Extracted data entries
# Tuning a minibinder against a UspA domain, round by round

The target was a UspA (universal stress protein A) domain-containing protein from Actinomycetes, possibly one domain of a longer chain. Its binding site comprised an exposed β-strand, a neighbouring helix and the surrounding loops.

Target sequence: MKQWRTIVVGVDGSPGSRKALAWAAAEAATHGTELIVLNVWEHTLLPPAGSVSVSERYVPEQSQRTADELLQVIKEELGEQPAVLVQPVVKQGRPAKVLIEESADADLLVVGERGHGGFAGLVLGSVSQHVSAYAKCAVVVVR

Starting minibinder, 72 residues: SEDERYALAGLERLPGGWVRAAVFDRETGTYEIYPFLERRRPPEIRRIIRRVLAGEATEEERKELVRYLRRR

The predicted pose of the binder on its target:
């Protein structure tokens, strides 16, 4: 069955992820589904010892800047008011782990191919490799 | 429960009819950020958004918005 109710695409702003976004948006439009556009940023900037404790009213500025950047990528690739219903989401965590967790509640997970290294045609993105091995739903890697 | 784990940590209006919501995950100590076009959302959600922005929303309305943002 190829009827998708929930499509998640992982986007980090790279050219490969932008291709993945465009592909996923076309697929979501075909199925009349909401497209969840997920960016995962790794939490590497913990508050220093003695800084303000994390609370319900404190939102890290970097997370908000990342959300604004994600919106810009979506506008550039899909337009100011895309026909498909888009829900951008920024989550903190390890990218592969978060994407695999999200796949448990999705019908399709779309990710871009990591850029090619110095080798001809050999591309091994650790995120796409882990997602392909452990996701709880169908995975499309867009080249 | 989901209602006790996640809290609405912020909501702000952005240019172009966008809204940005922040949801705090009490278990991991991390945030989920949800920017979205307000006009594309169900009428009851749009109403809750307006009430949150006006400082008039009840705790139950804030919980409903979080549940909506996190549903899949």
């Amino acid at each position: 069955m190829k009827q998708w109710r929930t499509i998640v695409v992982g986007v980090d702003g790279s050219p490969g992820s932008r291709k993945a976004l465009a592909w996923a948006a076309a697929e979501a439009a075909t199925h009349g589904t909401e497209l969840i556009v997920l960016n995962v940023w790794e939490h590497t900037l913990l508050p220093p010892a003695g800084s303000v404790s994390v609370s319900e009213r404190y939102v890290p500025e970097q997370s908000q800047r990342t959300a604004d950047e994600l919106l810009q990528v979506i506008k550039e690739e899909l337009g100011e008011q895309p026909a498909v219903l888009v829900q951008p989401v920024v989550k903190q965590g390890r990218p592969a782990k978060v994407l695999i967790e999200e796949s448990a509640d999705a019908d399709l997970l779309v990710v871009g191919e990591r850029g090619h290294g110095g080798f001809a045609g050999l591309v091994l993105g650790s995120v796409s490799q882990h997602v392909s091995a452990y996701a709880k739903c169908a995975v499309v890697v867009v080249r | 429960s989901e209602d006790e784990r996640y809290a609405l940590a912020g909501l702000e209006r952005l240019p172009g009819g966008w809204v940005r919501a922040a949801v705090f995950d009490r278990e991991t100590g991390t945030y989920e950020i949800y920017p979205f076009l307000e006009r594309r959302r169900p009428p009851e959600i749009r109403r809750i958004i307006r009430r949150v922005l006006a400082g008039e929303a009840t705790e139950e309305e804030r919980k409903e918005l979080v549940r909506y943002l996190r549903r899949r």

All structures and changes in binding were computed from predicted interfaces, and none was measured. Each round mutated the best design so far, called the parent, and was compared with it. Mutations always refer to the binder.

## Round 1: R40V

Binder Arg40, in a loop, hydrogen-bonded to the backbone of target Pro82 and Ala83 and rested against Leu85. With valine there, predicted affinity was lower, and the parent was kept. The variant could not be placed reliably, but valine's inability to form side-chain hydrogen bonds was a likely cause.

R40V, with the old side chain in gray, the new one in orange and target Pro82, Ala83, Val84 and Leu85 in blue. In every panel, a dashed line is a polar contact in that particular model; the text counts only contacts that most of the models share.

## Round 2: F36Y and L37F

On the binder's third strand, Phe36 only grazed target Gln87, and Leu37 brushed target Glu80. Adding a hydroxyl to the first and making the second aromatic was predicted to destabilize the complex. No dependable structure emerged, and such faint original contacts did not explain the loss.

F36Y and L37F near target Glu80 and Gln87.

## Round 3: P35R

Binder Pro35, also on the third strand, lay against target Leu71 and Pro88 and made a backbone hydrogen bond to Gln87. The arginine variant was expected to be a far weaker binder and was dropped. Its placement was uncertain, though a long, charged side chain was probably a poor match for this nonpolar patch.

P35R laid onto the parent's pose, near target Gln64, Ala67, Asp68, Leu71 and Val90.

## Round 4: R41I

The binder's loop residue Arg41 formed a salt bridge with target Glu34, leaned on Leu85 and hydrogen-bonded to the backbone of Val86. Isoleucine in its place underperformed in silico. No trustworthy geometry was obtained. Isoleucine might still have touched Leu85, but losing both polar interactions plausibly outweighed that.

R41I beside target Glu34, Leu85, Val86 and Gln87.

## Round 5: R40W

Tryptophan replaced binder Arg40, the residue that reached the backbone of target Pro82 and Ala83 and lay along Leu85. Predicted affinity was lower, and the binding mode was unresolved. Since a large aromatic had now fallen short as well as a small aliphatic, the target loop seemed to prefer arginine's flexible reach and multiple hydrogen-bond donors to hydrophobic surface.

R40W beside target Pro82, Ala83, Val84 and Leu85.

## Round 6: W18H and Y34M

...

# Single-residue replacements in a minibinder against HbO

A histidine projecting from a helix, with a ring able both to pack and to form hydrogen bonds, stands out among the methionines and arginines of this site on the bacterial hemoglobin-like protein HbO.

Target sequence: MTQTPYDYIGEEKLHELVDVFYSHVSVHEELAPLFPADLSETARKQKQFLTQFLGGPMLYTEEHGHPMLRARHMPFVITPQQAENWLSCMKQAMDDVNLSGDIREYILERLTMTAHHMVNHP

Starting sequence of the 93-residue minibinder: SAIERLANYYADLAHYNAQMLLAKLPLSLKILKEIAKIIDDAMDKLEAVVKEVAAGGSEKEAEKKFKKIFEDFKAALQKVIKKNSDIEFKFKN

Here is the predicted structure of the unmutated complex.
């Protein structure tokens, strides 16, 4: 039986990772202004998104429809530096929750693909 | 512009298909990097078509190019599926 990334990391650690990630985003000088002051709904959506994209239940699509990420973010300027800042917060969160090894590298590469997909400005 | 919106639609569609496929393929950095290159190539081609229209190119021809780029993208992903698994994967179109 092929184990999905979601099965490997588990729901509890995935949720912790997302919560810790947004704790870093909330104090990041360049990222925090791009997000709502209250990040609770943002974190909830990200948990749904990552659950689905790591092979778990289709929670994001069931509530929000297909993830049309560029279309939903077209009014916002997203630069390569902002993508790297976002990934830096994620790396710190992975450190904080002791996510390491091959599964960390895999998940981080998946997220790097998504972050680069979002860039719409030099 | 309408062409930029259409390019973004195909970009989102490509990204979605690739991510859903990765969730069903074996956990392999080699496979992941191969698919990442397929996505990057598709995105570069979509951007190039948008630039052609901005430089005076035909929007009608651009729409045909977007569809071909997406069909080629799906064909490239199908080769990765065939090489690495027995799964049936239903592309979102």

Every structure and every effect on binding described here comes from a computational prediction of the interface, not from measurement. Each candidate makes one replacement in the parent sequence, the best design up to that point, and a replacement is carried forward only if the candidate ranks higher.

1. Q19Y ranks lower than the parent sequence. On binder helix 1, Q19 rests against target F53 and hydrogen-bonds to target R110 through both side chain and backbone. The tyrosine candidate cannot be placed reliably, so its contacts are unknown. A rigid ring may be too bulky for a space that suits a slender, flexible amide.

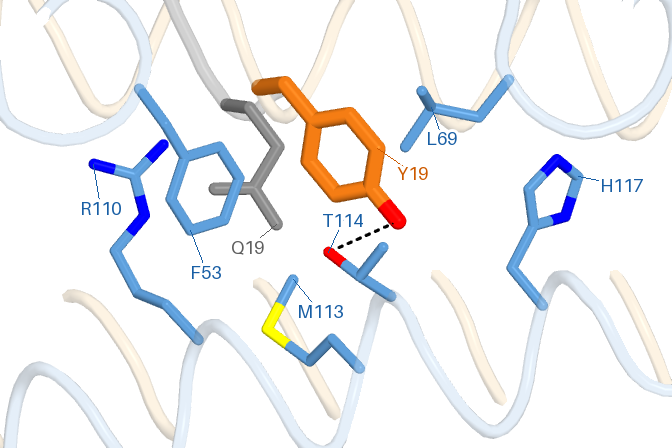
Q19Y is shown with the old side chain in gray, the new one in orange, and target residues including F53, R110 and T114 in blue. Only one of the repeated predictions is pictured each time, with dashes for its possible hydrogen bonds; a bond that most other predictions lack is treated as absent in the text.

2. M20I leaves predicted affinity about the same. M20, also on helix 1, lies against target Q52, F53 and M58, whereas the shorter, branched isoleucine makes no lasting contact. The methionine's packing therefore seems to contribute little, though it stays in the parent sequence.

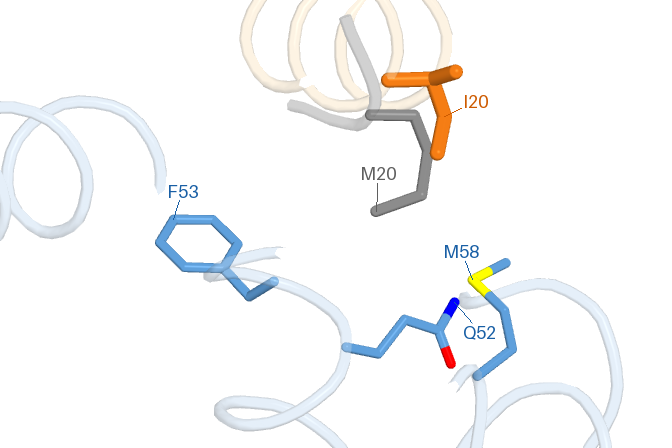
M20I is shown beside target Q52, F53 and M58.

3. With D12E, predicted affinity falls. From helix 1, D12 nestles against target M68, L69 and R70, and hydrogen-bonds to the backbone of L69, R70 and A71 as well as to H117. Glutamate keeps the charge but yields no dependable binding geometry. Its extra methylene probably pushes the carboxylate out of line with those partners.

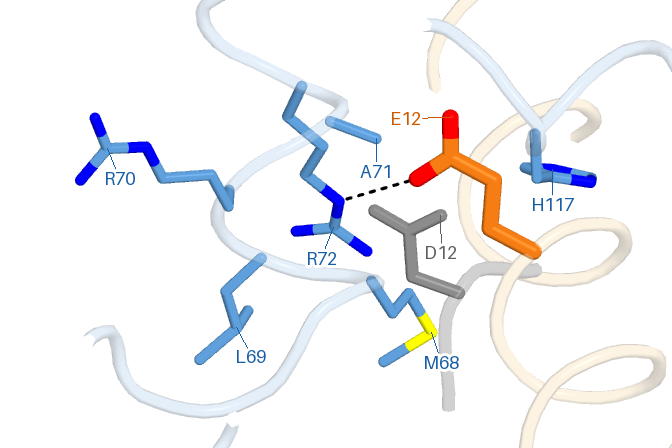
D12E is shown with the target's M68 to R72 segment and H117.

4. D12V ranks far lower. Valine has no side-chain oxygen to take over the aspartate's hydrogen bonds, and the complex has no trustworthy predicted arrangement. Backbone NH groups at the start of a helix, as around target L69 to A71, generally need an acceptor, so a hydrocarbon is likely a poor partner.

--

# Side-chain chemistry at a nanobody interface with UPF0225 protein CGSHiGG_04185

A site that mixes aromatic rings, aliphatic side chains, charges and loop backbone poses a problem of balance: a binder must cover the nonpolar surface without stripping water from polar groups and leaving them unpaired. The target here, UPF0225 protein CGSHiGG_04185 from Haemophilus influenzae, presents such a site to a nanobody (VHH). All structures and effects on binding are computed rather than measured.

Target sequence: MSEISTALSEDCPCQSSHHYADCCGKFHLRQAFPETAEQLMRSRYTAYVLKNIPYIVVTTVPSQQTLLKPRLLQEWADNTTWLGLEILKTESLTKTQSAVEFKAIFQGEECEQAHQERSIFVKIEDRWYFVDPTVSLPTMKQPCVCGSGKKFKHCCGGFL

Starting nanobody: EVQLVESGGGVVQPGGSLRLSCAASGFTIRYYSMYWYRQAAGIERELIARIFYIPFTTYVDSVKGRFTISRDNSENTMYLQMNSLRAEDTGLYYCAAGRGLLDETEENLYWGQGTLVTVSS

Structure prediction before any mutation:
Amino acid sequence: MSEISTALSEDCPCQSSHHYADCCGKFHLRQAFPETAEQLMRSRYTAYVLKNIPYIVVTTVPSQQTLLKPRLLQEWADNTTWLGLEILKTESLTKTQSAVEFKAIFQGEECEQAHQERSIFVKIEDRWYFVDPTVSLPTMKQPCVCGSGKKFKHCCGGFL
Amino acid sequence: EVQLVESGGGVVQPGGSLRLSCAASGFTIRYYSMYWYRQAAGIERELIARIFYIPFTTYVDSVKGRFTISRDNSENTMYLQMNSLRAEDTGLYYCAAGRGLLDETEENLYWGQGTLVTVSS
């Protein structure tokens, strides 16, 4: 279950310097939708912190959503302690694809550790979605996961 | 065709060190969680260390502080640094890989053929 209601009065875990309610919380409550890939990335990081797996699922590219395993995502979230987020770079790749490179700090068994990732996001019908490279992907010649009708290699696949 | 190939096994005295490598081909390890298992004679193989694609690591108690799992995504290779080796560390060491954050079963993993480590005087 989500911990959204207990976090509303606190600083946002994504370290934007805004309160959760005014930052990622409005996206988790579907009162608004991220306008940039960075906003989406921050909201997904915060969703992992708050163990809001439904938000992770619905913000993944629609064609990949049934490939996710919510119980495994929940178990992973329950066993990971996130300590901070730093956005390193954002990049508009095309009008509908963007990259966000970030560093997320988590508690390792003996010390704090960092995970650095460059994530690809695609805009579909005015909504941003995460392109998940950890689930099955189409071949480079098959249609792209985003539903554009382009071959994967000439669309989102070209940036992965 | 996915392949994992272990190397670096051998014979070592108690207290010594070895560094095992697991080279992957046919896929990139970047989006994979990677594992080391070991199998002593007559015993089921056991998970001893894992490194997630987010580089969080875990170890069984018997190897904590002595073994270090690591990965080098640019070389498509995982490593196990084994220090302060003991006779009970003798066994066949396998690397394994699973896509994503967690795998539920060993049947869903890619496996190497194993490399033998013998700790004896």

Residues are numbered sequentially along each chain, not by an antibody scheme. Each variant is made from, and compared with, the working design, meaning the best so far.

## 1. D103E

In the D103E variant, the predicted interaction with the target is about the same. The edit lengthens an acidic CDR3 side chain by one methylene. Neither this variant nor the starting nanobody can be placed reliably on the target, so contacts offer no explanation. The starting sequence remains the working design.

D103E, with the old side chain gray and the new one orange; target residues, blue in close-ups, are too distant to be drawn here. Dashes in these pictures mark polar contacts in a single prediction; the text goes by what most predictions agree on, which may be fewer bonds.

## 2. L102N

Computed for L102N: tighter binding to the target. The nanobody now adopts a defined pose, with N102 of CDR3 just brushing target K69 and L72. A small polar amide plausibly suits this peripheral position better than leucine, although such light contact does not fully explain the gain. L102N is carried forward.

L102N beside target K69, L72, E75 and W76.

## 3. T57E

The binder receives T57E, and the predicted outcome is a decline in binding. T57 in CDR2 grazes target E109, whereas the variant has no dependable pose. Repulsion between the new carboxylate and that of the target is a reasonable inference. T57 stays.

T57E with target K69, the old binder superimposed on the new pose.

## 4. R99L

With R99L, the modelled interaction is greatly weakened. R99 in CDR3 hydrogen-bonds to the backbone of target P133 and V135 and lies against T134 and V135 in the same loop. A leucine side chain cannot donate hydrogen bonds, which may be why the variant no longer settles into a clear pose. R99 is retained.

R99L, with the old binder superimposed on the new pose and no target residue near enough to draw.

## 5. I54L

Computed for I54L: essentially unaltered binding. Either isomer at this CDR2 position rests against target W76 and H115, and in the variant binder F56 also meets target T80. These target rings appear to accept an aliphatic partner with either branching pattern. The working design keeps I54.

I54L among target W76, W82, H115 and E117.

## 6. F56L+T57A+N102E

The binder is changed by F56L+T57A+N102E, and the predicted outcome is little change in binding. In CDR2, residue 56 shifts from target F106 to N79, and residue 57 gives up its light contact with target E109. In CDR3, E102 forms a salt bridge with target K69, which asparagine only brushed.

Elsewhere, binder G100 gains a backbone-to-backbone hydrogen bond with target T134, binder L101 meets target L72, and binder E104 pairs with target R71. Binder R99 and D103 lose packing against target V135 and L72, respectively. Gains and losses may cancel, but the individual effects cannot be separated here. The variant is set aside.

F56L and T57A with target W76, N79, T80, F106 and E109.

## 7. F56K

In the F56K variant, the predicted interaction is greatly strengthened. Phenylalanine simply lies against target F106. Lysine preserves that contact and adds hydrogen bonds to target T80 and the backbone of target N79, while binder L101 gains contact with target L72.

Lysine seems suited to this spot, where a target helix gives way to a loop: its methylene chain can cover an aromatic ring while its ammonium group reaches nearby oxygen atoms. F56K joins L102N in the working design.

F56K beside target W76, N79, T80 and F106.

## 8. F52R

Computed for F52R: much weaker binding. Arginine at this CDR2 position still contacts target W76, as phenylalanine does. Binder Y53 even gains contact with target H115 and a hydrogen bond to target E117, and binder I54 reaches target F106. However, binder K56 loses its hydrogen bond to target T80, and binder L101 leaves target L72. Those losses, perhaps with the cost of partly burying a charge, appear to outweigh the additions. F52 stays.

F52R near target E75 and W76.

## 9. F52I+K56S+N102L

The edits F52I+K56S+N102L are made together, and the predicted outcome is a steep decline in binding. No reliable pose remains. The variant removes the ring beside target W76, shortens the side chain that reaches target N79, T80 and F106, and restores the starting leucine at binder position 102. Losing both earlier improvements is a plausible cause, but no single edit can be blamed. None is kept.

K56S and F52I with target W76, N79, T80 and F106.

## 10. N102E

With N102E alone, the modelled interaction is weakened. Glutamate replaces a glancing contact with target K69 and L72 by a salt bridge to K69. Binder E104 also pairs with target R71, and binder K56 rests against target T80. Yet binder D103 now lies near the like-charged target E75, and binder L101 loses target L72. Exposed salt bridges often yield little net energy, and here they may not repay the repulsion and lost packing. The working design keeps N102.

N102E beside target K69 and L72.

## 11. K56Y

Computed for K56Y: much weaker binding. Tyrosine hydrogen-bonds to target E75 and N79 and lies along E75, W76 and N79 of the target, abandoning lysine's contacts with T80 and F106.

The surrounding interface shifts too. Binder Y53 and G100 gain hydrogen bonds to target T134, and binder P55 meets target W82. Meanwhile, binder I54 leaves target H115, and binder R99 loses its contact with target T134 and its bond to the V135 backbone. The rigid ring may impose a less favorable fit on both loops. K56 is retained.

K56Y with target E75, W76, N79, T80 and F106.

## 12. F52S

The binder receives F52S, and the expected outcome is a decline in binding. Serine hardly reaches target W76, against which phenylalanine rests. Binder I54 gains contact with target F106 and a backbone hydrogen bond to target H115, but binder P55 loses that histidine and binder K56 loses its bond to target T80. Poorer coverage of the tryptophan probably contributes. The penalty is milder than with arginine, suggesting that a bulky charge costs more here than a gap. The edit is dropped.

Problem requirements
Return exactly, and only, the lines above starting at the line that contains "# Tuning a minibinder" and ending at the line that contains "The target was".

Result of the exercise
# Tuning a minibinder against a UspA domain, round by round

The target was a UspA (universal stress protein A) domain-containing protein from Actinomycetes, possibly one domain of a longer chain. Its binding site comprised an exposed β-strand, a neighbouring helix and the surrounding loops.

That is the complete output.